Ardern menyebut partainya sebagai pemerintahan yang kuat dan stabil yang dapat menjaga keamanan orang-orang. Collins berpendapat bahwa partai pro-bisnisnya berada pada posisi yang lebih baik untuk menangani dampak ekonomi pandemi.
Penghancur vs kebaikan
Dalam beberapa hal, dua wanita yang bisa menjadi Perdana Menteri Selandia Baru berikutnya ini sangatlah berbeda.
Ardern telah membangun reputasi karena tidak berkecimpung dalam politik kotor dan memenangkan pujian di seluruh dunia atas tanggapan empati terhadap krisis, termasuk penembakan di masjid Christchurch tahun 2019 yang menewaskan 51 orang. Dia mantan pengikut Mormon yang menekankan kebaikan.
Collins, sementara itu, adalah seorang Kristen yang berlatih yang dikenal karena kebijakannya yang keras dan sindiran tajamnya - dan tidak asing dengan kontroversi. Dia mengundurkan diri dari perannya sebagai Menteri Kehakiman pada 2014 setelah diduga terlibat dalam kampanye untuk melemahkan direktur Kantor Penipuan Serius saat itu, tetapi kemudian dibebaskan oleh penyelidikan pemerintah.

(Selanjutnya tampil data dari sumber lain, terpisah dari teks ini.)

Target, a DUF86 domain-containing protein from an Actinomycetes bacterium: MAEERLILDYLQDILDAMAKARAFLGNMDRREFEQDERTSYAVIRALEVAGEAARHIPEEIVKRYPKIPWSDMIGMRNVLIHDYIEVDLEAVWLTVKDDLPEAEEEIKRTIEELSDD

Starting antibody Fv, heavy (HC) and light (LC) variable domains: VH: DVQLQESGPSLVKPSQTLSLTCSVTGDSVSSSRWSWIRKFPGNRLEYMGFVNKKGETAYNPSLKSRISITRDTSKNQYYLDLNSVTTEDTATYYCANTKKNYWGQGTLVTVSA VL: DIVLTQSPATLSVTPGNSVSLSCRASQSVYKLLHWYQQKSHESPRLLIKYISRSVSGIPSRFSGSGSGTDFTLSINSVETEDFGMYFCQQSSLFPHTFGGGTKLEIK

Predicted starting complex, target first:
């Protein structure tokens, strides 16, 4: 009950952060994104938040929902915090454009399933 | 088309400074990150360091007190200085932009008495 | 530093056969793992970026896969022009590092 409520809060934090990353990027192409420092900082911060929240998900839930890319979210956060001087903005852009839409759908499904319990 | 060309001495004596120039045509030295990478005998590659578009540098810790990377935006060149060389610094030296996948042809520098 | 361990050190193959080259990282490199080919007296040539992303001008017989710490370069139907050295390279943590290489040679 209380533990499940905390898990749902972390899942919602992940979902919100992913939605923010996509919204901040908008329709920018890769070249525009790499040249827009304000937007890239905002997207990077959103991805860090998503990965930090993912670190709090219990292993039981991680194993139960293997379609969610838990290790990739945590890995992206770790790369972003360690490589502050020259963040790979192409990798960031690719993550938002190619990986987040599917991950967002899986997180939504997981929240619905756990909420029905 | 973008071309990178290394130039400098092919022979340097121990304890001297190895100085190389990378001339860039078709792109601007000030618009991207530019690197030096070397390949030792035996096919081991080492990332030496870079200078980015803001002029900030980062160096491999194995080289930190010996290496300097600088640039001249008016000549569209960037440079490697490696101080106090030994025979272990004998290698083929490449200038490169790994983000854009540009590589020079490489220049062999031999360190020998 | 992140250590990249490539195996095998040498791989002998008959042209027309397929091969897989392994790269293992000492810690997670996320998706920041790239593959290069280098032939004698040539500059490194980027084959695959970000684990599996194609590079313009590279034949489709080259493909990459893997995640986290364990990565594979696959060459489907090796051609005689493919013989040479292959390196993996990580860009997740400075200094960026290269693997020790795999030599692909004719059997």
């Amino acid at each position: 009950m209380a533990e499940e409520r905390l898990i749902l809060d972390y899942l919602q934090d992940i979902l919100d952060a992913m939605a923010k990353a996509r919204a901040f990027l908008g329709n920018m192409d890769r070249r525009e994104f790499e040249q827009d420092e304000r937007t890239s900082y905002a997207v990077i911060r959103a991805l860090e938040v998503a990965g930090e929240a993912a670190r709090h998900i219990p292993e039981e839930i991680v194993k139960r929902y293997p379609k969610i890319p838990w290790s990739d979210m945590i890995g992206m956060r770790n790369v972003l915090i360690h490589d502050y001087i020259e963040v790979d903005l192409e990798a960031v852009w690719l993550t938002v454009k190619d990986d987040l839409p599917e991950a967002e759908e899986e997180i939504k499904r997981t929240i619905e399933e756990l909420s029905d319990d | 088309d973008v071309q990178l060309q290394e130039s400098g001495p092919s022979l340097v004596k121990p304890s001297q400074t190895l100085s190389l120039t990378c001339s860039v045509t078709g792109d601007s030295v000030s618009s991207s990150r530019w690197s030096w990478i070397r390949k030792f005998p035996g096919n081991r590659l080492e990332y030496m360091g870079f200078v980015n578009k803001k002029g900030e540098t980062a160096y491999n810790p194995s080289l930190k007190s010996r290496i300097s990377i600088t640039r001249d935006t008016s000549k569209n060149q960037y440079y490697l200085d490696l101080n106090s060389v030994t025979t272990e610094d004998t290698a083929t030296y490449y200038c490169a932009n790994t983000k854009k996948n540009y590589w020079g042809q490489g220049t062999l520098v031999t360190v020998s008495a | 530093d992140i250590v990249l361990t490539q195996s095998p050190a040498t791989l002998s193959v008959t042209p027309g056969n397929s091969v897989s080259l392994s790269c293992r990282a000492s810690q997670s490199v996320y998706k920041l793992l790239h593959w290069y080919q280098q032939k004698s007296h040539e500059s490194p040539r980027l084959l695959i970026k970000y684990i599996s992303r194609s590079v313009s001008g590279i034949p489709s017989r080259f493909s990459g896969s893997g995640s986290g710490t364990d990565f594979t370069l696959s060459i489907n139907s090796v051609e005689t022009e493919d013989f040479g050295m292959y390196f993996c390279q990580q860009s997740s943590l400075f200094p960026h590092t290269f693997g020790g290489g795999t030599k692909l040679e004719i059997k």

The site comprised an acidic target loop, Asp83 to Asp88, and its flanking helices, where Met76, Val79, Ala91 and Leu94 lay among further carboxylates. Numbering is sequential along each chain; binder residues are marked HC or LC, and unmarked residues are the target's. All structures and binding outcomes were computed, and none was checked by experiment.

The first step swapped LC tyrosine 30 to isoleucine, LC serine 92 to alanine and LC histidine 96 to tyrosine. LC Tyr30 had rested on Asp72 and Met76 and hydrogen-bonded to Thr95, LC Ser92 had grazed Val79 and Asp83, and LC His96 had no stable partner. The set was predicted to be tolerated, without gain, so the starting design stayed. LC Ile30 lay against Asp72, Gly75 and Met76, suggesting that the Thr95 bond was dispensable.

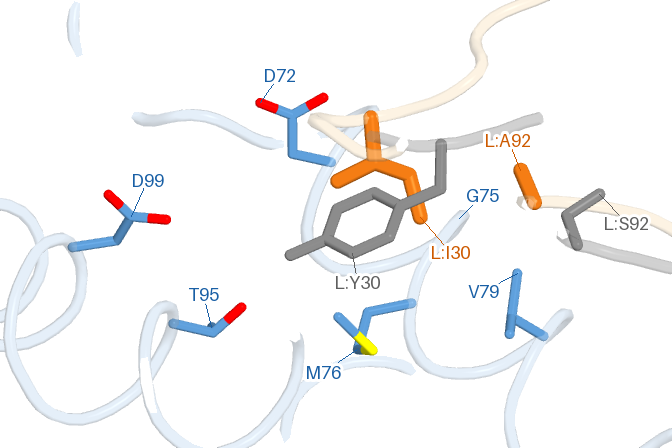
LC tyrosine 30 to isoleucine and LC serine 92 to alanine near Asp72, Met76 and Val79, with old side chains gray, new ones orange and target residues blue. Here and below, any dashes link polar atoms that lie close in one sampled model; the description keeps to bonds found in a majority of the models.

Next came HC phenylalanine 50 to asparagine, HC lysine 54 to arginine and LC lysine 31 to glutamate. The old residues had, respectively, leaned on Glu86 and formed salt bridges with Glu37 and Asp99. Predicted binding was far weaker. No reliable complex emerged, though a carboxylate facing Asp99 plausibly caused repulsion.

"Saya sangat bersyukur kebenaran telah terungkap," katanya saat itu, menurut laporan Radio New Zealand.
Dia juga dituduh memiliki konflik kepentingan setelah mengunjungi kantor perusahaan susu Oravida di Shanghai, di mana suaminya adalah direkturnya, selama perjalanan menteri yang didanai pembayar pajak ke Tiongkok. Collins mengatakan dia akan lebih berhati-hati tentang risiko potensi konflik kepentingan di masa depan.
Collins dibesarkan di pedesaan Selandia Baru, di permukiman kecil bernama Walton, hanya berkendara singkat dari kampung halaman Ardern, Morrinsville. Dia adalah anak bungsu dari enam bersaudara dan orang tuanya bekerja sebagai peternak sapi perah, mendukung salah satu industri ekspor terbesar negara itu.

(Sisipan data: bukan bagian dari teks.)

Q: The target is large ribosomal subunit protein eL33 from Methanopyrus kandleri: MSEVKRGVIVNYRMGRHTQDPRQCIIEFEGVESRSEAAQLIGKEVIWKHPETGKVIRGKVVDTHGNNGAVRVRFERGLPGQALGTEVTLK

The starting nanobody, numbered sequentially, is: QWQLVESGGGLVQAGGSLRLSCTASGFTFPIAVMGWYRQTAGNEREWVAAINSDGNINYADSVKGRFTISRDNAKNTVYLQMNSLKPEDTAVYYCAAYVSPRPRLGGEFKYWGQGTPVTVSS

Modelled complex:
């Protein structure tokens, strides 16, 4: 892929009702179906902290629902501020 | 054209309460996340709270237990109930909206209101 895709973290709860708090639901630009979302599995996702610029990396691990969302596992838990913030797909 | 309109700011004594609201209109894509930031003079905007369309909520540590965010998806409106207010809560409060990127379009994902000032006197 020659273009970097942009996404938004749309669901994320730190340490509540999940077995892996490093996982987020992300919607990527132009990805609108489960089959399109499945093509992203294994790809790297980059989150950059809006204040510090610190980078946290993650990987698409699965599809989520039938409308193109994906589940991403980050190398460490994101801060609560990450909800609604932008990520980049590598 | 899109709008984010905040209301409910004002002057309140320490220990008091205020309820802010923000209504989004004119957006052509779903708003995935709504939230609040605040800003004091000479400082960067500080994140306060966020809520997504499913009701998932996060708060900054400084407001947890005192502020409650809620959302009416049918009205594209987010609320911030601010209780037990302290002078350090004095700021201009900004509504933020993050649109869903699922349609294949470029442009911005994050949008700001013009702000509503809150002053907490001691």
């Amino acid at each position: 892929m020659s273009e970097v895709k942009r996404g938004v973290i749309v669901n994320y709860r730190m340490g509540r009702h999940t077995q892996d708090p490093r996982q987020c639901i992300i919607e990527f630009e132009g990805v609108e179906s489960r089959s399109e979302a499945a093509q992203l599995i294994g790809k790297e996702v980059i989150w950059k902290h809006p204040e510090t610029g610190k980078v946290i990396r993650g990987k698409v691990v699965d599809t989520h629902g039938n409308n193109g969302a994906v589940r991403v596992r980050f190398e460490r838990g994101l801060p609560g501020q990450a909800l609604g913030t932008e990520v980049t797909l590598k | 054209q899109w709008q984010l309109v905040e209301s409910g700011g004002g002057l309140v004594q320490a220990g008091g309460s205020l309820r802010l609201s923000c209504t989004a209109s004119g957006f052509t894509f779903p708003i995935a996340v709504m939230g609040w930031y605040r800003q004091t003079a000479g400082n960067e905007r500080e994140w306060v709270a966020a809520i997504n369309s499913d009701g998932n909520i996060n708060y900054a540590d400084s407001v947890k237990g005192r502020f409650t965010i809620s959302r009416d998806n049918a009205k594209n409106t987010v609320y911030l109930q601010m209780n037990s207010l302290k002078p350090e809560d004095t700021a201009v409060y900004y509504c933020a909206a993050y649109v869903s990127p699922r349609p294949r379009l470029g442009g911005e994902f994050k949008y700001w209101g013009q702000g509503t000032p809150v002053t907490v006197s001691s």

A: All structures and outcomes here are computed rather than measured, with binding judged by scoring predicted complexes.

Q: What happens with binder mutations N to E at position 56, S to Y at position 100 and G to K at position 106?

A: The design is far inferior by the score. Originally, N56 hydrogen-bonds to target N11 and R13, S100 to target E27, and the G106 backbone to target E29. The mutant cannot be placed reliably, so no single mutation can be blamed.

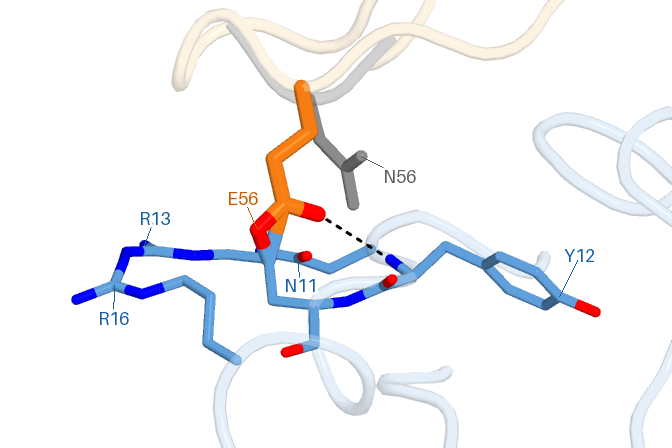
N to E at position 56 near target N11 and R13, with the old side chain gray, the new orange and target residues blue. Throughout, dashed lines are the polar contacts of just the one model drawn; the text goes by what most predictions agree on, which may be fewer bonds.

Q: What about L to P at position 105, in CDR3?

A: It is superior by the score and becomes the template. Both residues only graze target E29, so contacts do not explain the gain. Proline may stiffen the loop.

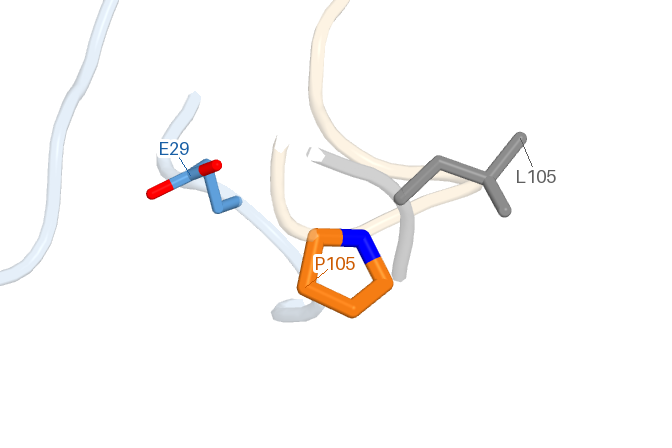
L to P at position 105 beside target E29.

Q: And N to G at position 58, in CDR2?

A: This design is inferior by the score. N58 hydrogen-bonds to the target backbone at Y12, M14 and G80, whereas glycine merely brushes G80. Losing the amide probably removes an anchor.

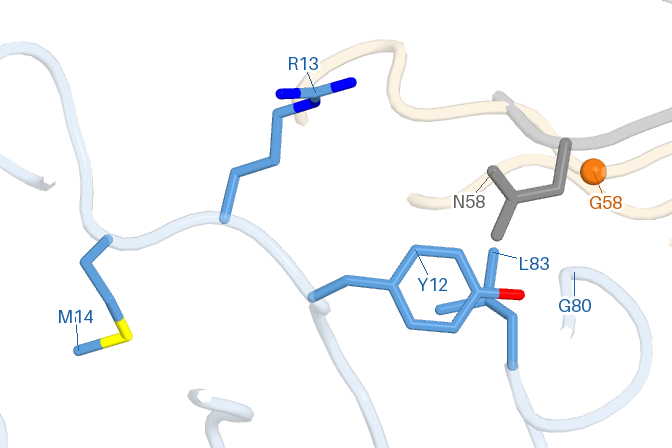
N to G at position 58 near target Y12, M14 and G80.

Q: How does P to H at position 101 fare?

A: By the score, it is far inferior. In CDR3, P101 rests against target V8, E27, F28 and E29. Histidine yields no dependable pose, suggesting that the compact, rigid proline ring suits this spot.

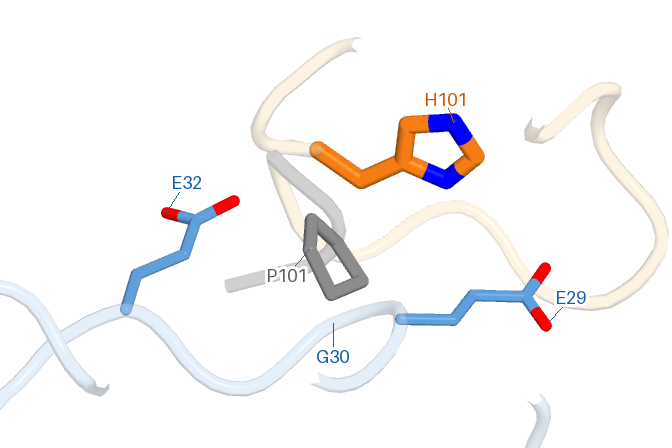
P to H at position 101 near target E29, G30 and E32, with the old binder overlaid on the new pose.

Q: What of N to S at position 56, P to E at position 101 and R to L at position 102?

"(Orangtua saya) mempersonifikasikan kepada saya semangat Selandia Baru dan budaya Selandia Baru: jujur, pekerja keras yang berterus terang," kata Collins kemudian.

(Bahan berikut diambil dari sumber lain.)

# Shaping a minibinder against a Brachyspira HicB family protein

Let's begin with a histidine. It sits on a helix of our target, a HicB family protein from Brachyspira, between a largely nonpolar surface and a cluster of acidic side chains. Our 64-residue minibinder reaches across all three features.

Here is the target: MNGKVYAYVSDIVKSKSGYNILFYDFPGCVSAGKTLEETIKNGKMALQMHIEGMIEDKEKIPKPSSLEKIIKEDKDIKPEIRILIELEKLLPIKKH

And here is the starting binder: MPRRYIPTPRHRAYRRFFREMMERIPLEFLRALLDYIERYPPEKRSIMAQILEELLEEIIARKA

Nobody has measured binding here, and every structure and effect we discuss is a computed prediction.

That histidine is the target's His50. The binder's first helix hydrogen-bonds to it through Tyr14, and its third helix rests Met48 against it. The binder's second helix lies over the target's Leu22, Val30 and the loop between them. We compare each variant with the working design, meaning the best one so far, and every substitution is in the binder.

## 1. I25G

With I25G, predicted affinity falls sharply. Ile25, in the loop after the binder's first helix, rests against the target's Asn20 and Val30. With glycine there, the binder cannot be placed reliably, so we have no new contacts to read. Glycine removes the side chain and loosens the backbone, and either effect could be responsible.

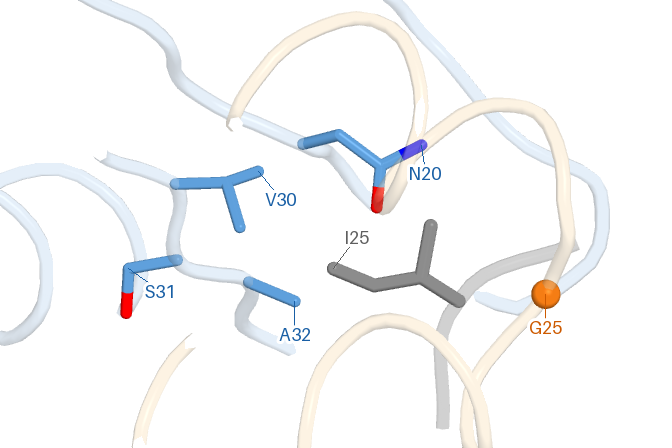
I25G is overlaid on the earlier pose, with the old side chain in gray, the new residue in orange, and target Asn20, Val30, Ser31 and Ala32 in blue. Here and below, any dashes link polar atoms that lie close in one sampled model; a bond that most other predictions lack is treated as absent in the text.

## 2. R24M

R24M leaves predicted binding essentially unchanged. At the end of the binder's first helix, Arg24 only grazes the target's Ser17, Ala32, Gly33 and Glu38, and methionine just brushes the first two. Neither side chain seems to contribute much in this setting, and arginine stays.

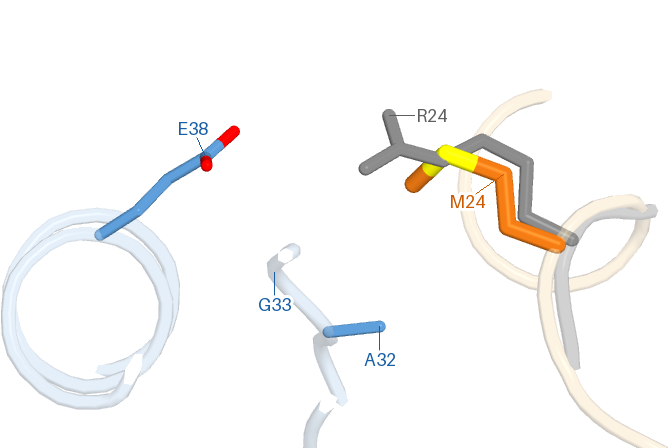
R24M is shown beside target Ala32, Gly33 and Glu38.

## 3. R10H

Collins mengatakan dia memutuskan untuk menjadi pengacara setelah melihat mereka di televisi. "Ambisi samar itu menjadi kuat ketika seseorang membuat kesalahan dengan mengatakan kepada saya bahwa saya tidak dapat melakukannya," katanya dalam pidato perdananya di depan parlemen pada tahun 2002. Dan saat dia belajar hukum di Universitas Auckland dia bertemu dengan David Wong -Tung, seorang petugas polisi keturunan Tiongkok-Samoa.
Karena ayahnya tidak mendukung hubungan tersebut, pasangan itu kawin lari, katanya kepada media setempat. "Kami menikah di Hong Kong jadi kami tidak harus mengalami trauma yang mengerikan karena ayah saya dan seluruh anggota keluarga saya tidak datang ke pernikahan saya," katanya kepada majalah Metro New Zealand pada tahun 2014.
Collins masuk parlemen Selandia Baru pada 2002 sebagai perwakilan Clevedon, sebuah daerah di Auckland. Dalam 18 tahun di parlemen, dia menjabat sebagai Menteri Kehakiman, Polisi dan Pemasyarakatan, yang membuatnya merombak pengadilan, menambahkan 600 polisi garis depan, dan melarang merokok di semua penjara.
Dalam perannya sebagai Menteri Kepolisian, dia mendapat julukan "Penghancur" Collins. Dalam upaya untuk menghentikan pengemudi ikut serta dalam balapan jalanan ilegal, dia memperkenalkan undang-undang yang memungkinkan pihak berwenang untuk menghancurkan mobil pelanggar berulang.
Sementara Ardern secara terbuka mengatakan dia tidak ingin menjadi Perdana Menteri sampai dia ditunjuk sebagai pemimpin Partai Buruh hanya beberapa minggu sebelum pemilu 2017. Tetapi Collins tidak merahasiakan aspirasi kepemimpinannya.